In fact, an analysis would show that, irrespective of workers' forming unions, the determination of wages is far from solely the product of the capitalist's will. Wages are a market price for labour-power, and, as with the market prices of all commodities, are determined by supply and demand, which causes the market price to fluctuate above and below the market value/price of production of the commodity.  As Marx sets out in Capital III, Chapter 12, the price of production of labour-power is, then equal to the price of production of the commodities required for its reproduction.

“The history of these Unions is a long series of defeats of the working-men, interrupted by a few isolated victories. All these efforts naturally cannot alter the economic law according to which wages are determined by the relation between supply and demand in the labour market. Hence the Unions remain powerless against all great forces which influence this relation. In a commercial crisis the Union itself must reduce wages or dissolve wholly; and in a time of considerable increase in the demand for labour, it cannot fix the rate of wages higher than would be reached spontaneously by the competition of the capitalists among themselves.”


An analysis requires consideration of the determination of the value of labour-power, and of the factors that lie behind the interaction of supply and demand, for it.

“The will of the capitalist is certainly to take as much as possible.
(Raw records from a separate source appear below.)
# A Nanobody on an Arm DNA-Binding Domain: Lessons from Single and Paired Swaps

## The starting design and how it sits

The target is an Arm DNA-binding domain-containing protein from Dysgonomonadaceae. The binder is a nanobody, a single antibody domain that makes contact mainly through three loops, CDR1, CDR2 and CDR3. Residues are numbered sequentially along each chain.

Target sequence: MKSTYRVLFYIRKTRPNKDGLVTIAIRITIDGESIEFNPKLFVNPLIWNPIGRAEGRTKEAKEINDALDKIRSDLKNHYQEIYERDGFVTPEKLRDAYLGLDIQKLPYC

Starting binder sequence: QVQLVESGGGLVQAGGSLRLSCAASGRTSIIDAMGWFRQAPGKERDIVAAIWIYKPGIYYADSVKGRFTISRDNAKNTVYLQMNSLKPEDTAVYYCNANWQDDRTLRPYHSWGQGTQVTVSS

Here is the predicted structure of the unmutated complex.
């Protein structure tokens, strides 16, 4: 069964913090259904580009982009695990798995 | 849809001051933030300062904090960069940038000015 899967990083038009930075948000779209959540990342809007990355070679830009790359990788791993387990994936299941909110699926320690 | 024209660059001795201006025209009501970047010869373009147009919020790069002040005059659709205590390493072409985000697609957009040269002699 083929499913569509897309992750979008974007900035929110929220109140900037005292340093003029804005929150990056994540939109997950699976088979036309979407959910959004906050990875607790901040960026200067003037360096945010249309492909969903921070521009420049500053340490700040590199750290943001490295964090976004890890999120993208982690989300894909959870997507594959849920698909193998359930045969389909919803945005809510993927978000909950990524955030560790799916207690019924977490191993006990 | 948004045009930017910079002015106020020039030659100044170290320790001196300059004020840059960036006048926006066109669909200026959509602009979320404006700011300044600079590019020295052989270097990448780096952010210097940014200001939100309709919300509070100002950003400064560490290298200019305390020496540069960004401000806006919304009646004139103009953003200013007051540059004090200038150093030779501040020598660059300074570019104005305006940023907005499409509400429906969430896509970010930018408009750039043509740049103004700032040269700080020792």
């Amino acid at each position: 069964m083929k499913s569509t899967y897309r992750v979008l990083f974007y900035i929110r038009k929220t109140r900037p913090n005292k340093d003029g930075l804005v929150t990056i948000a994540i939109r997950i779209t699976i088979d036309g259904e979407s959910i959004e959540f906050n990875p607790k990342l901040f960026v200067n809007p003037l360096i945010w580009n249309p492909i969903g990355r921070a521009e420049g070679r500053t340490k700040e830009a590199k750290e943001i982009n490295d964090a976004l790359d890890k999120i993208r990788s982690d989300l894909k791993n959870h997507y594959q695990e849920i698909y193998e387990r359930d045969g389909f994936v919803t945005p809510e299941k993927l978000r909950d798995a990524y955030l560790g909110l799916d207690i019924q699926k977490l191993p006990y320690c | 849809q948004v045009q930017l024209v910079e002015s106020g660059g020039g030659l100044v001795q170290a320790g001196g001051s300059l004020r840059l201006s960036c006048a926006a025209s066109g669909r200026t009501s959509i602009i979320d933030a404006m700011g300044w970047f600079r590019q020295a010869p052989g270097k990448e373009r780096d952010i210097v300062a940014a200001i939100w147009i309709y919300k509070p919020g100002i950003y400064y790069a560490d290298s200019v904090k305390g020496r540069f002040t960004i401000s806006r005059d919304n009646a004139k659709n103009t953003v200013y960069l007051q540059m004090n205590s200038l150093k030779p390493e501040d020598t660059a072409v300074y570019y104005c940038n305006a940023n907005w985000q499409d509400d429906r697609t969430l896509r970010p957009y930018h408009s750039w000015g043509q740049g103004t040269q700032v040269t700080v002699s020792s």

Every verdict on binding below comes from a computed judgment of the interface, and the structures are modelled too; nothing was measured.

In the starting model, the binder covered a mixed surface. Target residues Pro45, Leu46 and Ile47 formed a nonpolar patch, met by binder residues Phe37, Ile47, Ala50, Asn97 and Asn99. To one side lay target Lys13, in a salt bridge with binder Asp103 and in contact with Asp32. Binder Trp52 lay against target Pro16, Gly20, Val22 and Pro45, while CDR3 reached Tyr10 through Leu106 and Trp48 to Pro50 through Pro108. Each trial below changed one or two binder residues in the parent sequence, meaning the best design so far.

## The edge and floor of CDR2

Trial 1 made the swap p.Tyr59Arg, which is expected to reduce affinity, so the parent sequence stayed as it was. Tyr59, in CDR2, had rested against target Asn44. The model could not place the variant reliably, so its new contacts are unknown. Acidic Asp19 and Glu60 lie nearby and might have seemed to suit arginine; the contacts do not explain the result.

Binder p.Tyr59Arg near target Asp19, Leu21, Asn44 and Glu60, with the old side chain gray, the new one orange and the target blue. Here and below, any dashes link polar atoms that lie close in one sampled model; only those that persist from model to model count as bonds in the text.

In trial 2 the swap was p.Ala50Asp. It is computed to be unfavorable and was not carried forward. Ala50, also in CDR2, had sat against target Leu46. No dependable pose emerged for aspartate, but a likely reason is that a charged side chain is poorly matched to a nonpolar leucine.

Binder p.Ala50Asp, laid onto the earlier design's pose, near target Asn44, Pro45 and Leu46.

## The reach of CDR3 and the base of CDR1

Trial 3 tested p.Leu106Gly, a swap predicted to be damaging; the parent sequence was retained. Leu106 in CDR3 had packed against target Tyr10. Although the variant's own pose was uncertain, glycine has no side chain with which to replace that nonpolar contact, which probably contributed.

What we have to do is not to talk about his will, but to enquire into his power, the limits of that power, and the character of those limits.” (p 13)

It is always the case that, in the end, capital has more power than labour, because capital only employs labour on condition that it provides a certain quantity of free labour. Capital can always be withheld, where that is not the case. That does not mean that capital ceases to be advanced, simply because a rise in wages results in a fall in the proportion of profits. For one thing, a fall in the proportion of profits is not the same thing as an absolute fall in the amount of profits. Weston, on the basis of his assumption, of a fixed amount of production, was inevitably led into that fallacy. But, if output is £100 million, with £50 million comprising constant capital, £25 million wages, and £25 million profits, the amount of profit will still rise if output rises to £200 million, comprising £100 million constant capital, whilst wages rise to £60 million, leaving £40 million for profits.

Before, wages and profit, both accounted for 50% of the new value created, whereas, now, wages have risen to 60% and profits have fallen to 40%. But, in absolute terms, profits have still risen, and competition between firms means that they are led to continue to advance capital in search of this greater mass of profits. Indeed, the conditions in which wages would rise, in this way, are those of the boom and crisis phases of the long-wave cycle, in which consumption is growing rapidly, raising aggregate demand, which leads firms to compete for market share. It is these conditions, in which labour becomes relatively scarce, pushing up wages. It is only when this culminates in profits no longer increasing, or even falling, as additional capital is advanced, that this results in a crisis of overproduction of capital, and its sudden withdrawal.